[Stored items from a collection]
^^^^^^^^^^^^^^^^

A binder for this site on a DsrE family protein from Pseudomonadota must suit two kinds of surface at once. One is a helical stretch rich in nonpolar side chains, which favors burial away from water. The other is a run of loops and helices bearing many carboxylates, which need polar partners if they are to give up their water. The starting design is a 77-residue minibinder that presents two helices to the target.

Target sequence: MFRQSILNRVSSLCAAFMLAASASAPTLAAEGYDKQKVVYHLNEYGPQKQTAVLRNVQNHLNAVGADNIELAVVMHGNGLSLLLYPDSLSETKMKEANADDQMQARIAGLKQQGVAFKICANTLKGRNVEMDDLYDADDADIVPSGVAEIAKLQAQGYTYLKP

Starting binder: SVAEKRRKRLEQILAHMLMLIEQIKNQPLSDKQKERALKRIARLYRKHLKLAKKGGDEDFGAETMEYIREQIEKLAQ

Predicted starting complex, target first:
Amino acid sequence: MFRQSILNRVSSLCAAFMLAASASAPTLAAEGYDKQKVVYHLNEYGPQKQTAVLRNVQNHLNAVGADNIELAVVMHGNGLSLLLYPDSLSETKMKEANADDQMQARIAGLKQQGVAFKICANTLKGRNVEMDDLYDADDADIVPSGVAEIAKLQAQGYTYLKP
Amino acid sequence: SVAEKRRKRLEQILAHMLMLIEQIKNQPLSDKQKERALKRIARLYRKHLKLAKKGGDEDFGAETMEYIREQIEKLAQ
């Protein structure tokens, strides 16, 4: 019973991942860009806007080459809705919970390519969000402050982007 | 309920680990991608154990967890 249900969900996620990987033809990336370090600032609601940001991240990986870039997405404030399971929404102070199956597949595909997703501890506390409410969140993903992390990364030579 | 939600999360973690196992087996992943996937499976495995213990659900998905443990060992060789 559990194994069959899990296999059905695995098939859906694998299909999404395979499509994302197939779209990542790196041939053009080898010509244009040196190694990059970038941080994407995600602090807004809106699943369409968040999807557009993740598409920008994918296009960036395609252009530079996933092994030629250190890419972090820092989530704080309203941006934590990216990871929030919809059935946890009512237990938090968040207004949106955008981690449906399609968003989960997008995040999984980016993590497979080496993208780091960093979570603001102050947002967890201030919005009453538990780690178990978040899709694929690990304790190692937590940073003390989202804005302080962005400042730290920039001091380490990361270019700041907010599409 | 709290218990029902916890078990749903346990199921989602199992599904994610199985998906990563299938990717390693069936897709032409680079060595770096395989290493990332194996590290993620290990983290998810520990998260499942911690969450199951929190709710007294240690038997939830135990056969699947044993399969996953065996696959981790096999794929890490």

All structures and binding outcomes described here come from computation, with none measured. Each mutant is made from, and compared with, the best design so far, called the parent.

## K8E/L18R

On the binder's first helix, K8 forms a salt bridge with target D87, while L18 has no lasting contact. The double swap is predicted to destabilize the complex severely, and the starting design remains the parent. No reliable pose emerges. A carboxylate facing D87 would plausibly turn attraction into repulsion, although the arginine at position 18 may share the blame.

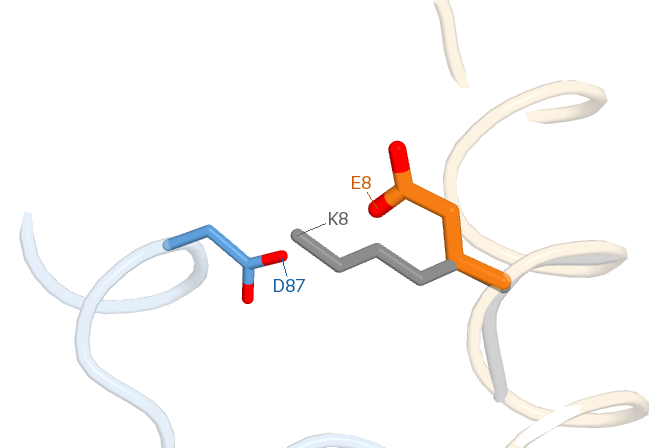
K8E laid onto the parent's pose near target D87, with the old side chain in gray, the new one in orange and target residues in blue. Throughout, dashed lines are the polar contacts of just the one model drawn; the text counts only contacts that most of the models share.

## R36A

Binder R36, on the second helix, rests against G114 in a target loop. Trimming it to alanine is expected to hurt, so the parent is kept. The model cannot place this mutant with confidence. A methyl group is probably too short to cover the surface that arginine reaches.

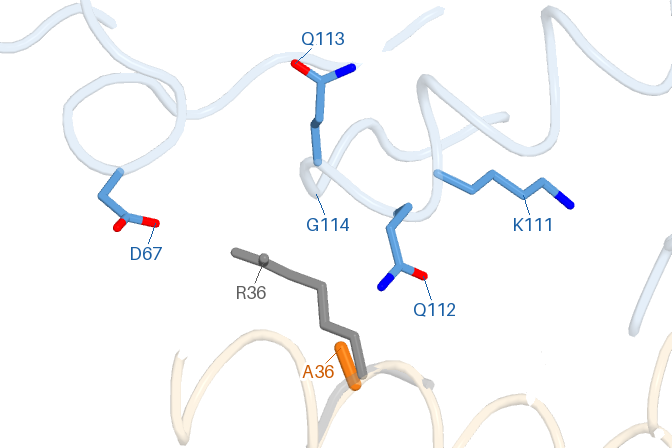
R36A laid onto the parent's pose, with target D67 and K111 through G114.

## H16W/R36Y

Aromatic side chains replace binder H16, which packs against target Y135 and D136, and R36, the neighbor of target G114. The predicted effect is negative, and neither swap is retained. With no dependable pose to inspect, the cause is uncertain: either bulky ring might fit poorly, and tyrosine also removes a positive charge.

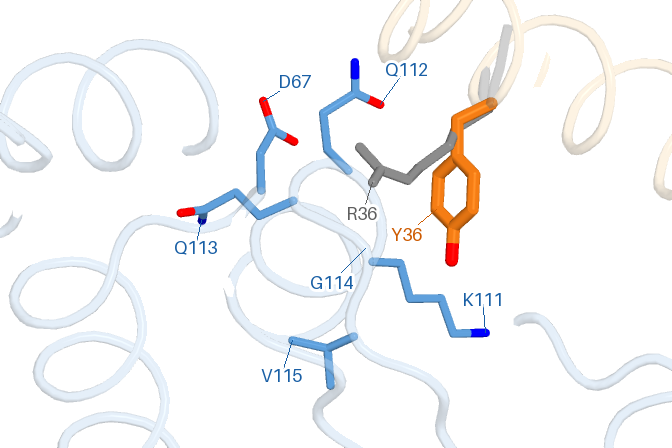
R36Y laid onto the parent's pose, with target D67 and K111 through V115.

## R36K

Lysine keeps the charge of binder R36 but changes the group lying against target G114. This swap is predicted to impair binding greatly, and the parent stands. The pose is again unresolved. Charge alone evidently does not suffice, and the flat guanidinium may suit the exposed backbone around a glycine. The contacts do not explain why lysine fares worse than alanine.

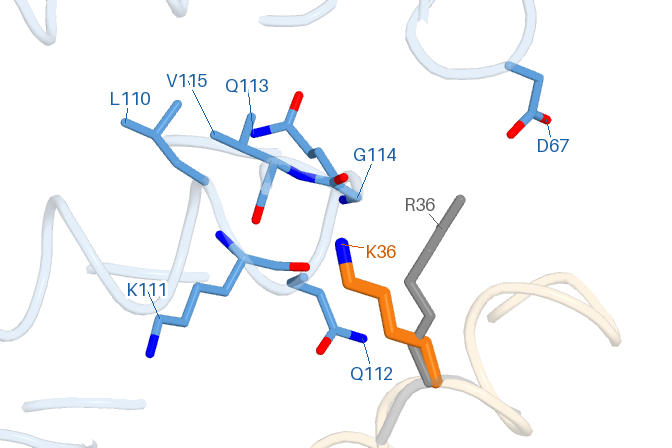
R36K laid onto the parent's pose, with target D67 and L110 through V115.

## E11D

^^^^^^^^^^^^^^^^

_EXERCISE INSTRUCTIONS_: For each line of the entries that holds the word "contacts", pull that line out.

_RESPONSE_:
K8E laid onto the parent's pose near target D87, with the old side chain in gray, the new one in orange and target residues in blue. Throughout, dashed lines are the polar contacts of just the one model drawn; the text counts only contacts that most of the models share.
Lysine keeps the charge of binder R36 but changes the group lying against target G114. This swap is predicted to impair binding greatly, and the parent stands. The pose is again unresolved. Charge alone evidently does not suffice, and the flat guanidinium may suit the exposed backbone around a glycine. The contacts do not explain why lysine fares worse than alanine.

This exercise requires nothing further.